* [WHAT YOU NEED TO DO] Beneath this task are records; print exactly the stretch of them from the line with "E to D at position 52, with" through the line with "Client: In this", both ends included.

Collection entries:
● ● ● ● ●

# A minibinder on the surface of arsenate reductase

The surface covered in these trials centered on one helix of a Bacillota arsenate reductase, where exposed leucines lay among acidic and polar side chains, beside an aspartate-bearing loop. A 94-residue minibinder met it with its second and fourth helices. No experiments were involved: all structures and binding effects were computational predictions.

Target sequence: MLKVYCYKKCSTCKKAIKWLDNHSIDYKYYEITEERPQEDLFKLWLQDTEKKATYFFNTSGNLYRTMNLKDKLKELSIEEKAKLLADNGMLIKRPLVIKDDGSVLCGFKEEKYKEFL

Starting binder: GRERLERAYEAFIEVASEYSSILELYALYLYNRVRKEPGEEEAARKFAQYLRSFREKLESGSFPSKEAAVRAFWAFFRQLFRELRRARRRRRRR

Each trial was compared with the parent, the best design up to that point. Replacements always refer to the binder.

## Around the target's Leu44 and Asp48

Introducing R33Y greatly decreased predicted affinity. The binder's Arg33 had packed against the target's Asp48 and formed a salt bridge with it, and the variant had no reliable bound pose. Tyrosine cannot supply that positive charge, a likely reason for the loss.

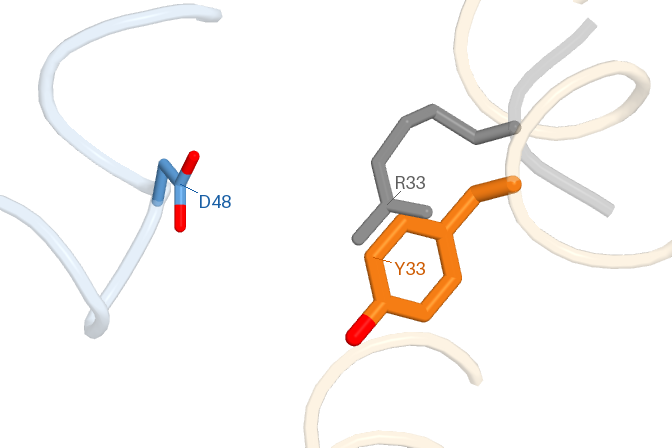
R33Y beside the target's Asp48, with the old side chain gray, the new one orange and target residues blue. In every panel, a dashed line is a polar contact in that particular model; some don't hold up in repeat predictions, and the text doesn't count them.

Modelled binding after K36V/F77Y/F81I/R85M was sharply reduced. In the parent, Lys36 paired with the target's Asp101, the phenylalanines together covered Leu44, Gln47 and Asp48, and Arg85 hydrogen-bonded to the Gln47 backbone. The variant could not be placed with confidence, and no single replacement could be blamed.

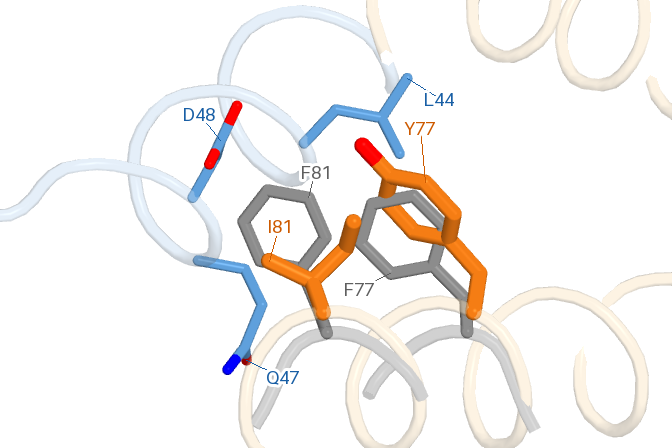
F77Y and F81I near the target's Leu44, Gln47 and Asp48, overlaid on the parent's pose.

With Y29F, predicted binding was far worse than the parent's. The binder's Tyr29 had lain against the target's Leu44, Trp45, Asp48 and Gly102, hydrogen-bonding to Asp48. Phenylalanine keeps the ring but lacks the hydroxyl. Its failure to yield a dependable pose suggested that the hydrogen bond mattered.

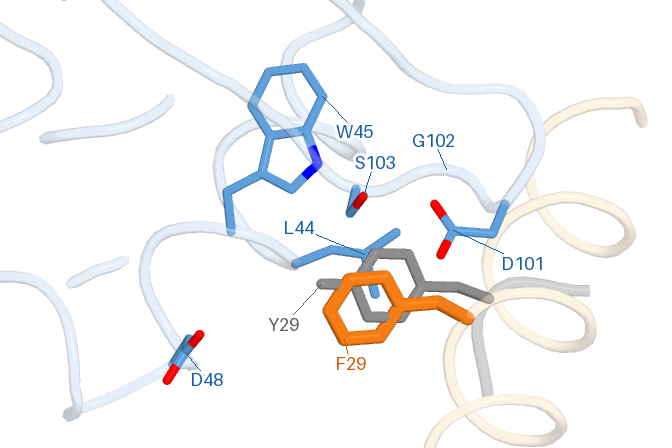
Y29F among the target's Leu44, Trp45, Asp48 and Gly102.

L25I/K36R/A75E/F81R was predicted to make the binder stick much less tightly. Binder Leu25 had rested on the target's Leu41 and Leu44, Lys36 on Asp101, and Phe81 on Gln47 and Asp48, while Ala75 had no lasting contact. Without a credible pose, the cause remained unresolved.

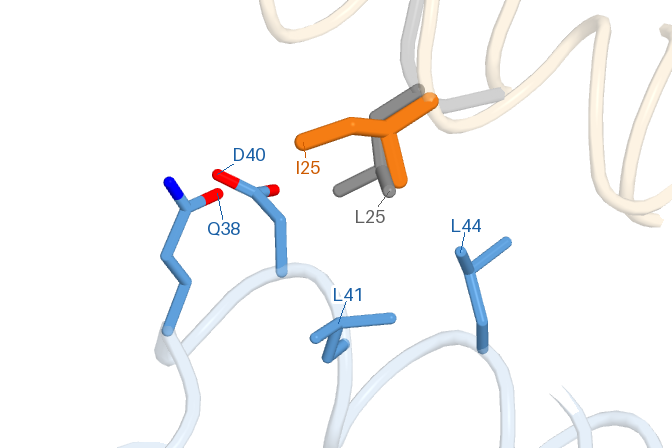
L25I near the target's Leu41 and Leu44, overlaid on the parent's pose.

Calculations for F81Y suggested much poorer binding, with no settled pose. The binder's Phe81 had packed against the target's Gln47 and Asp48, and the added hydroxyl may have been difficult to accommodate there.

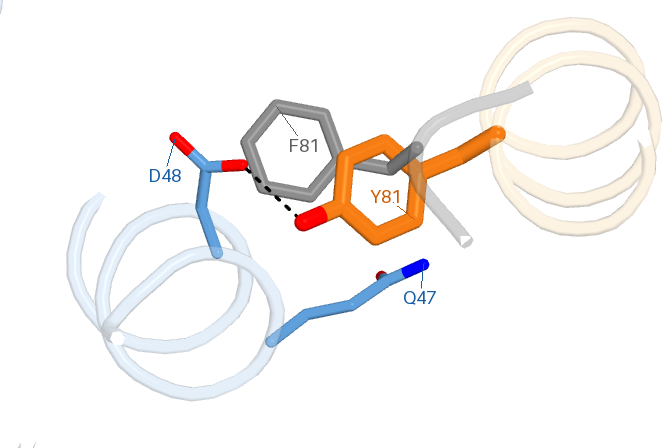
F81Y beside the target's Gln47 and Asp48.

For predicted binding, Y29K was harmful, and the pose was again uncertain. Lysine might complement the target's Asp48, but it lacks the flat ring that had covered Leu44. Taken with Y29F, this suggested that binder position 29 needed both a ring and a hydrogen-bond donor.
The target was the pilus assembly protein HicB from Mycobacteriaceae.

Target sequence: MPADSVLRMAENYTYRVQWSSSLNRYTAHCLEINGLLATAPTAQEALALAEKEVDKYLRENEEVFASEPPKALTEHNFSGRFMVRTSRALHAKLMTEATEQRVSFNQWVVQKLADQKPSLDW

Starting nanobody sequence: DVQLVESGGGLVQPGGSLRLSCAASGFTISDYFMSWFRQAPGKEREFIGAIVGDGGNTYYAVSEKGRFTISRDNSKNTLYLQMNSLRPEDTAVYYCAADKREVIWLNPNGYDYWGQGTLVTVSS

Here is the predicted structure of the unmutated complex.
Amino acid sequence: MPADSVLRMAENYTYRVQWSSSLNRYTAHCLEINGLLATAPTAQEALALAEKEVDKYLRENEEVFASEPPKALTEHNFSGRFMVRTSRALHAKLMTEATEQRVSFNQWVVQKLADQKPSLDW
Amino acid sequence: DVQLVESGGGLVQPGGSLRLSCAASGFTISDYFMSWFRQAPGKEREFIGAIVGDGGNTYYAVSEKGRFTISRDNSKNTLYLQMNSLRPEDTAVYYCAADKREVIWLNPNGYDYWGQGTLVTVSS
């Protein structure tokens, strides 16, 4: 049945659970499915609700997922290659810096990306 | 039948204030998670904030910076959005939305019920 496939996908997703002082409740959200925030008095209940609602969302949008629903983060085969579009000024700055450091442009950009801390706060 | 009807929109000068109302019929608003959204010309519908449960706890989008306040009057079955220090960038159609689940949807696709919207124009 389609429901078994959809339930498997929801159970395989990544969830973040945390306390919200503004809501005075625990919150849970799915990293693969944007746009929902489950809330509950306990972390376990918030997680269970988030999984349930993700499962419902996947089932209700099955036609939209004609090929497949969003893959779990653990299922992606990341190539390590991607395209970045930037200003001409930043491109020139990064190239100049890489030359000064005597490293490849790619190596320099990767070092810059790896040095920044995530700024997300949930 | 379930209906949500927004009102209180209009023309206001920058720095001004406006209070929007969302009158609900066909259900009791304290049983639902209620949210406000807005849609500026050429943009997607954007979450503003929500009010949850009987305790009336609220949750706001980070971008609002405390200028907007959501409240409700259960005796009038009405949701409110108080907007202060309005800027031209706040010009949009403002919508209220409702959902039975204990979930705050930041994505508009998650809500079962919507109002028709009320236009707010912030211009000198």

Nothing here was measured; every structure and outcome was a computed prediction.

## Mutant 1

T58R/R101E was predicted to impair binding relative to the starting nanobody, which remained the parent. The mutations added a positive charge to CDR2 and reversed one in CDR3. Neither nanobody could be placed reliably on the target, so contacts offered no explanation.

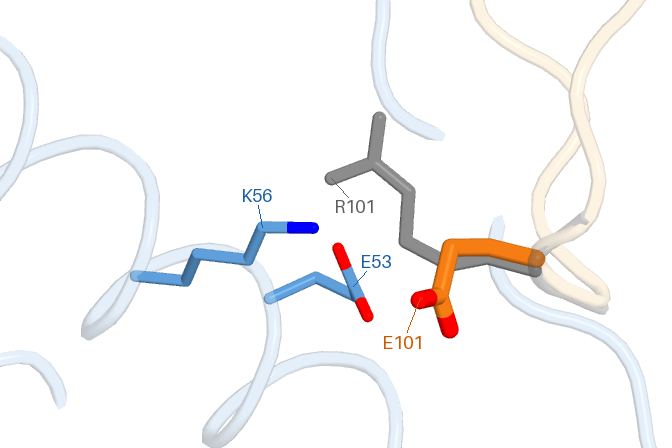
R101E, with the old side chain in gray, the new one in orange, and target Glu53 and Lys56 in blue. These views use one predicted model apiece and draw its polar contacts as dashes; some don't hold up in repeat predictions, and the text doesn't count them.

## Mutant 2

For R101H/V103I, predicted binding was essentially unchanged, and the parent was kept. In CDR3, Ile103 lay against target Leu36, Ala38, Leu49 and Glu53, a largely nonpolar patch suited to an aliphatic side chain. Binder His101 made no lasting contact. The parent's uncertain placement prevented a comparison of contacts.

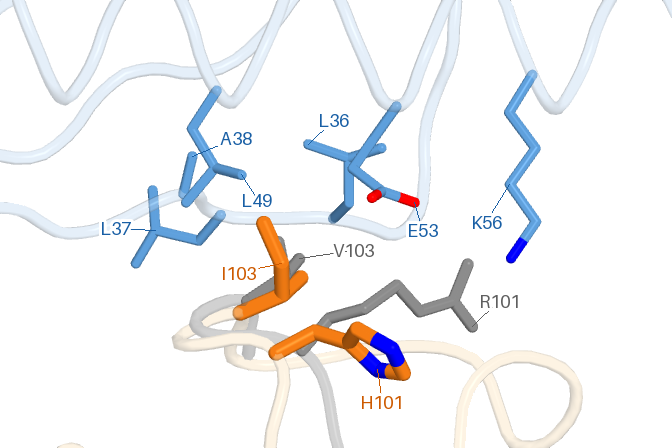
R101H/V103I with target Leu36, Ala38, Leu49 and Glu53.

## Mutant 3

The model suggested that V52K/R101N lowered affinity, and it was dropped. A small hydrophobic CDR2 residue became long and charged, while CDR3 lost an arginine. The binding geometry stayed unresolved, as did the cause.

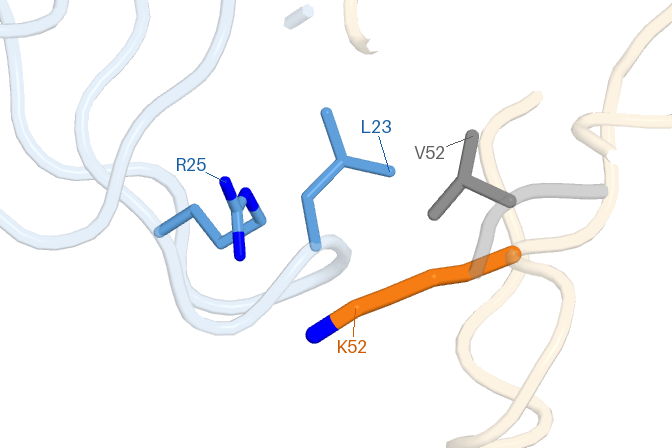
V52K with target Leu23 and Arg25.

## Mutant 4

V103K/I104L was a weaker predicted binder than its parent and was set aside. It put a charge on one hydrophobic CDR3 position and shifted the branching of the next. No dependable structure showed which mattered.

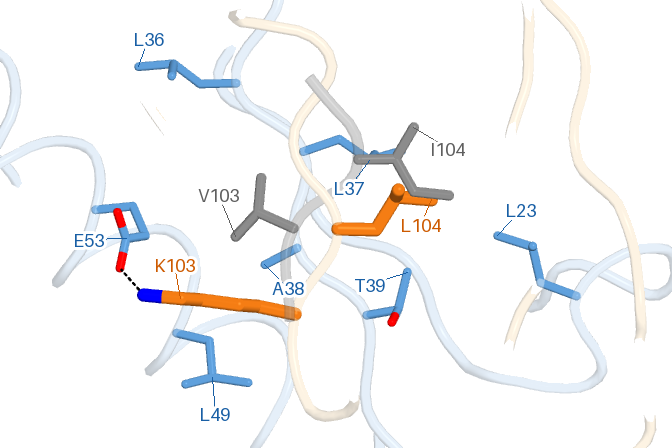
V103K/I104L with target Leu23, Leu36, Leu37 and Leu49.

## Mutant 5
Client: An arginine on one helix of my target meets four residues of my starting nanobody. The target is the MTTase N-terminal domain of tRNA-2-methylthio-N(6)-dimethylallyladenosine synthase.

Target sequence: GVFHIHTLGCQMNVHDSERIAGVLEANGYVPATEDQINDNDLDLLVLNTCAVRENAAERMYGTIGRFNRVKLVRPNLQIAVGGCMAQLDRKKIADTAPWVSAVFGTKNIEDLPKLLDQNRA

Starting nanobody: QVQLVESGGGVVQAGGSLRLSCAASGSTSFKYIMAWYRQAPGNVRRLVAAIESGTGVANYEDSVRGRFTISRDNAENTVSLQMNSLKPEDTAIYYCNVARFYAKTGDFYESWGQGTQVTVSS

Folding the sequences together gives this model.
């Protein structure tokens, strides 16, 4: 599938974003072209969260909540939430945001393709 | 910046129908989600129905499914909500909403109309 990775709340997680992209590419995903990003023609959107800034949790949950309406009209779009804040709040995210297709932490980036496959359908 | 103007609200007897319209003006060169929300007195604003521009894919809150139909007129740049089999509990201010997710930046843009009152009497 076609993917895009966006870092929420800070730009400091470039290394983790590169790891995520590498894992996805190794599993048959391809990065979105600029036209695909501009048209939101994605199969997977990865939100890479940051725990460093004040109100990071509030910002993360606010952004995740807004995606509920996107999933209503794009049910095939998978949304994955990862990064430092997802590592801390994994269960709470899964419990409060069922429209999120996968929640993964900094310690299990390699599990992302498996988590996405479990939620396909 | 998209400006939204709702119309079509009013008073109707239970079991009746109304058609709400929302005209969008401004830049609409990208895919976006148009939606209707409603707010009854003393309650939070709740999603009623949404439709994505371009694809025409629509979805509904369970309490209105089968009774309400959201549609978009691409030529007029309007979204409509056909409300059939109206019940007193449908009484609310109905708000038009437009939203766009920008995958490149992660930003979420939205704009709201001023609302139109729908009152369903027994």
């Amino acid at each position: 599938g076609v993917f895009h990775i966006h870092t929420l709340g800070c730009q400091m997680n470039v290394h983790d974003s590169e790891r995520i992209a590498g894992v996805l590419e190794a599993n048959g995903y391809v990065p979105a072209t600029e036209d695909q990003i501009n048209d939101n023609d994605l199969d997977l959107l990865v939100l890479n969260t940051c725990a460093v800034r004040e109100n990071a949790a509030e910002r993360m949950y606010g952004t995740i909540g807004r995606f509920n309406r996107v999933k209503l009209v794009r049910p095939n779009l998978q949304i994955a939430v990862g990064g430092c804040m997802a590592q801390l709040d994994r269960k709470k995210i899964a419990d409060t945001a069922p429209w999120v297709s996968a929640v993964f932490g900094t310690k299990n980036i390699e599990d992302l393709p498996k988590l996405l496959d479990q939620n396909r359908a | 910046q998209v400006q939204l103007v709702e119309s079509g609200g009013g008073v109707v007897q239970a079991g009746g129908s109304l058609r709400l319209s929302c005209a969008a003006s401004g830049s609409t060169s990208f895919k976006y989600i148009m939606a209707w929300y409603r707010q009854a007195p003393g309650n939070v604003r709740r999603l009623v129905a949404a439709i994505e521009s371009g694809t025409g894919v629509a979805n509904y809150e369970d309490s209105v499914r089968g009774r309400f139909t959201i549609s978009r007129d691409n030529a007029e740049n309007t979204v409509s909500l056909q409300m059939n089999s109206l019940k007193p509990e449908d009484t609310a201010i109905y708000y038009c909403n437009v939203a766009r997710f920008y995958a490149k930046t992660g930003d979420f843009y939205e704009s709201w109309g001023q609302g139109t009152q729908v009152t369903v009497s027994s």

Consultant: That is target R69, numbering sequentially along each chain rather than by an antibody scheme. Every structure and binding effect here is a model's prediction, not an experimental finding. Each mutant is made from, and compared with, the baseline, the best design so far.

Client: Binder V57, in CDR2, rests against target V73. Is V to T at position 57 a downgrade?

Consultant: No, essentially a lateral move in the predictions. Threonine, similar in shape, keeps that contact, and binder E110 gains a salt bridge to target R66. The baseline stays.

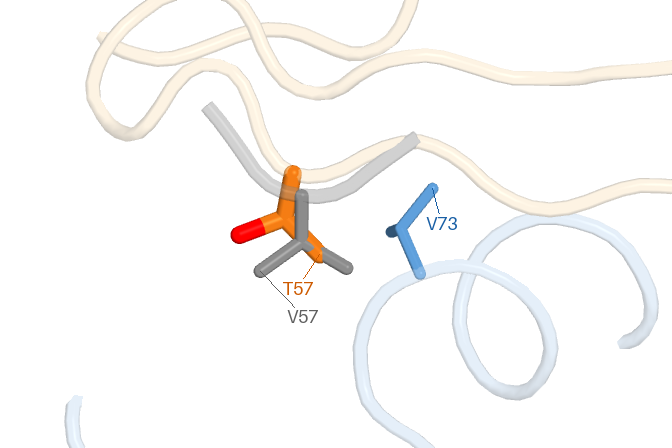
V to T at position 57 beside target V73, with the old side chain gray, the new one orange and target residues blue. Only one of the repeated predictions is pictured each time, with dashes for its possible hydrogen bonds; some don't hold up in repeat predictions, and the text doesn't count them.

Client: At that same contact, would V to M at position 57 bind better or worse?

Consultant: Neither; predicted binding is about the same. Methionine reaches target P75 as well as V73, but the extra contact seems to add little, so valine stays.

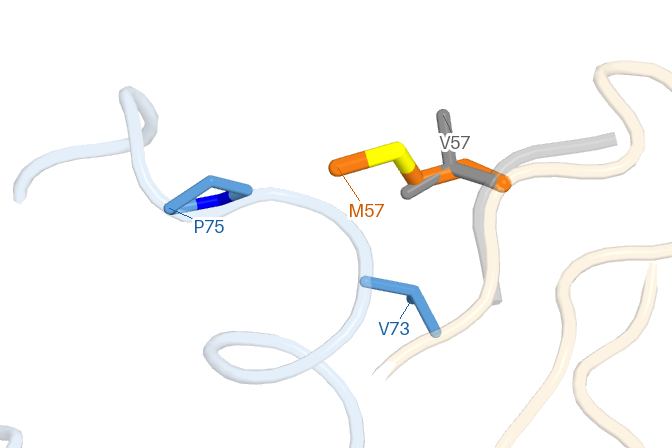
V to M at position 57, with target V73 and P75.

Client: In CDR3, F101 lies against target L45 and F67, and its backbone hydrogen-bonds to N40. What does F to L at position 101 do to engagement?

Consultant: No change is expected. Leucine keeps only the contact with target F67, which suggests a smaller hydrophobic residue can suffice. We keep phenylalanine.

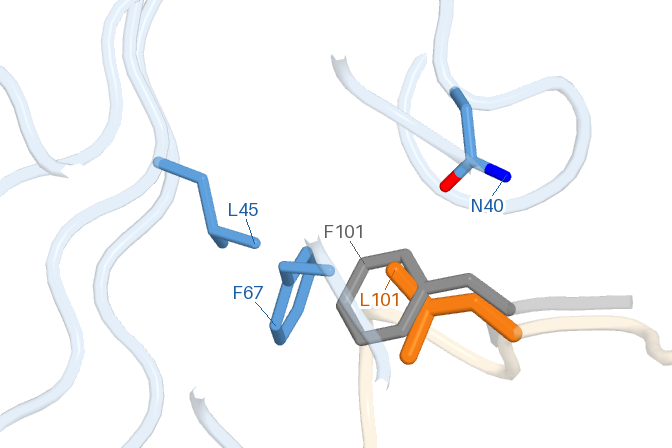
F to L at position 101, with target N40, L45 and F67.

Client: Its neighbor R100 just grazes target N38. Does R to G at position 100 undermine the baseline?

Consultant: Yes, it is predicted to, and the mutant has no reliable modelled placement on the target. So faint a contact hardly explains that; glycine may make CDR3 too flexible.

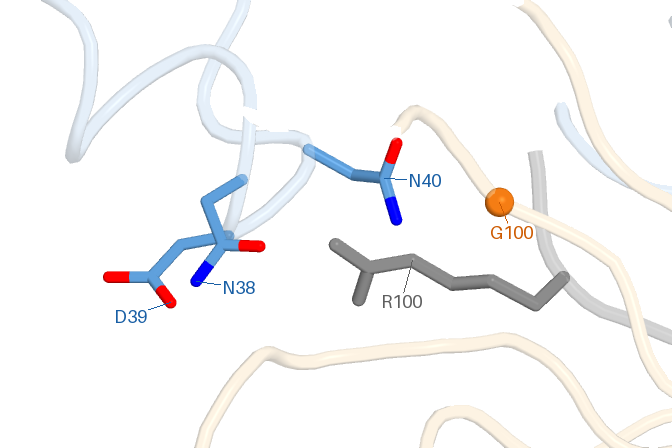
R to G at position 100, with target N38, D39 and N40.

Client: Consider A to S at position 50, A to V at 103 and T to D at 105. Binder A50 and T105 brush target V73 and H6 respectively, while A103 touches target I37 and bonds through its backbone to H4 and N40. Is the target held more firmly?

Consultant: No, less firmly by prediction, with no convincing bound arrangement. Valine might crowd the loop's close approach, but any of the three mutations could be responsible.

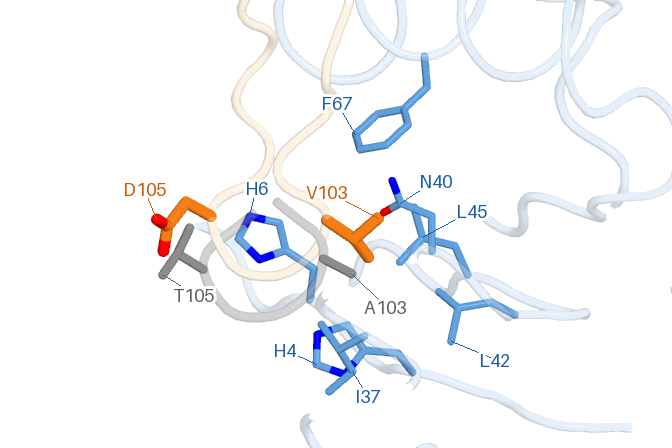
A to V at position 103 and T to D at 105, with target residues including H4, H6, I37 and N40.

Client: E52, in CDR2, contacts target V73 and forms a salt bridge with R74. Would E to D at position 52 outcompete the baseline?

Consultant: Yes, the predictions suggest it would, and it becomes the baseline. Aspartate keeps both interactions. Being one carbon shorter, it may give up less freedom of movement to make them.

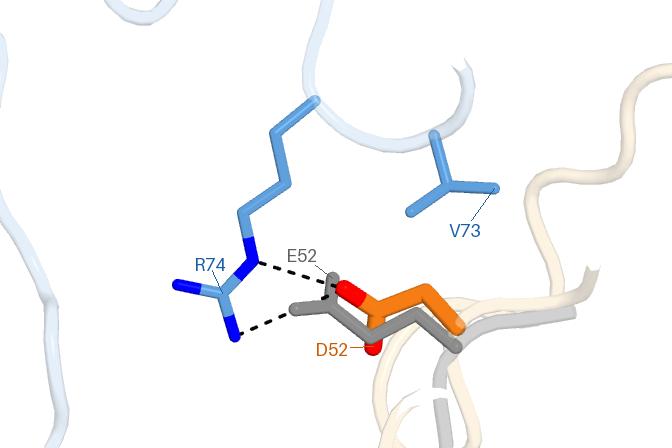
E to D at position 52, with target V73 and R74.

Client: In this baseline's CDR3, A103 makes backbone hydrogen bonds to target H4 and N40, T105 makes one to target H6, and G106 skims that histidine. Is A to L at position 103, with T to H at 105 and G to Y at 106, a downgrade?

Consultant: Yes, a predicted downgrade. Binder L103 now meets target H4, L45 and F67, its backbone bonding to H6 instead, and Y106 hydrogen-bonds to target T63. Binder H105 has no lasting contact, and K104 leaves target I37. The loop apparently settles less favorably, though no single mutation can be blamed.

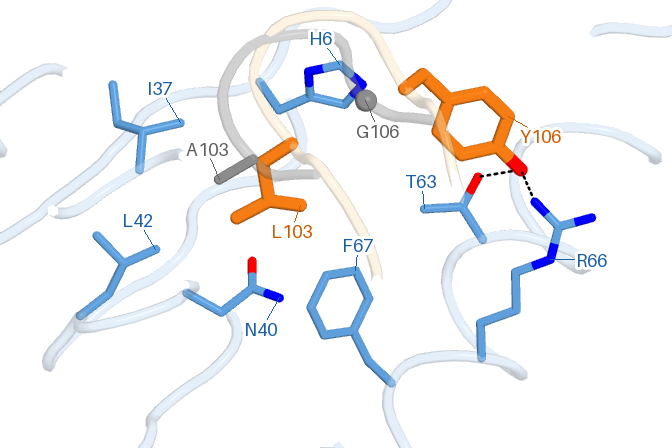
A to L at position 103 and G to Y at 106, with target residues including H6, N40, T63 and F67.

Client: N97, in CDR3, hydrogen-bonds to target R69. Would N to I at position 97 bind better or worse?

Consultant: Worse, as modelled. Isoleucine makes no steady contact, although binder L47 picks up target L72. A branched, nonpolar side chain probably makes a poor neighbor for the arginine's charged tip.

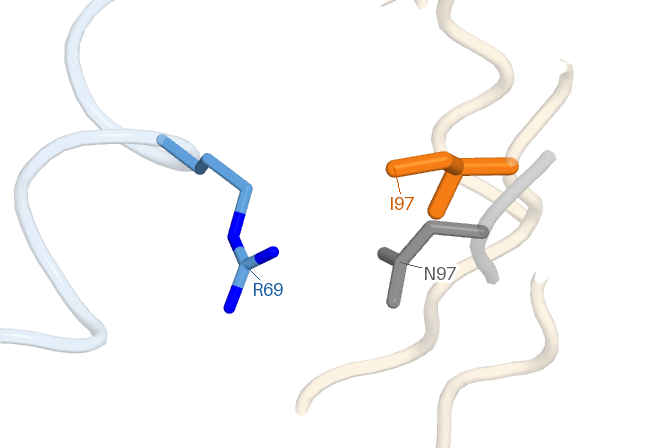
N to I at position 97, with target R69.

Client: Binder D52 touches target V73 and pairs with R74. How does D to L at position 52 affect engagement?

● ● ● ● ●

* [EXERCISE RESPONSE]
E to D at position 52, with target V73 and R74.

Client: In this baseline's CDR3, A103 makes backbone hydrogen bonds to target H4 and N40, T105 makes one to target H6, and G106 skims that histidine. Is A to L at position 103, with T to H at 105 and G to Y at 106, a downgrade?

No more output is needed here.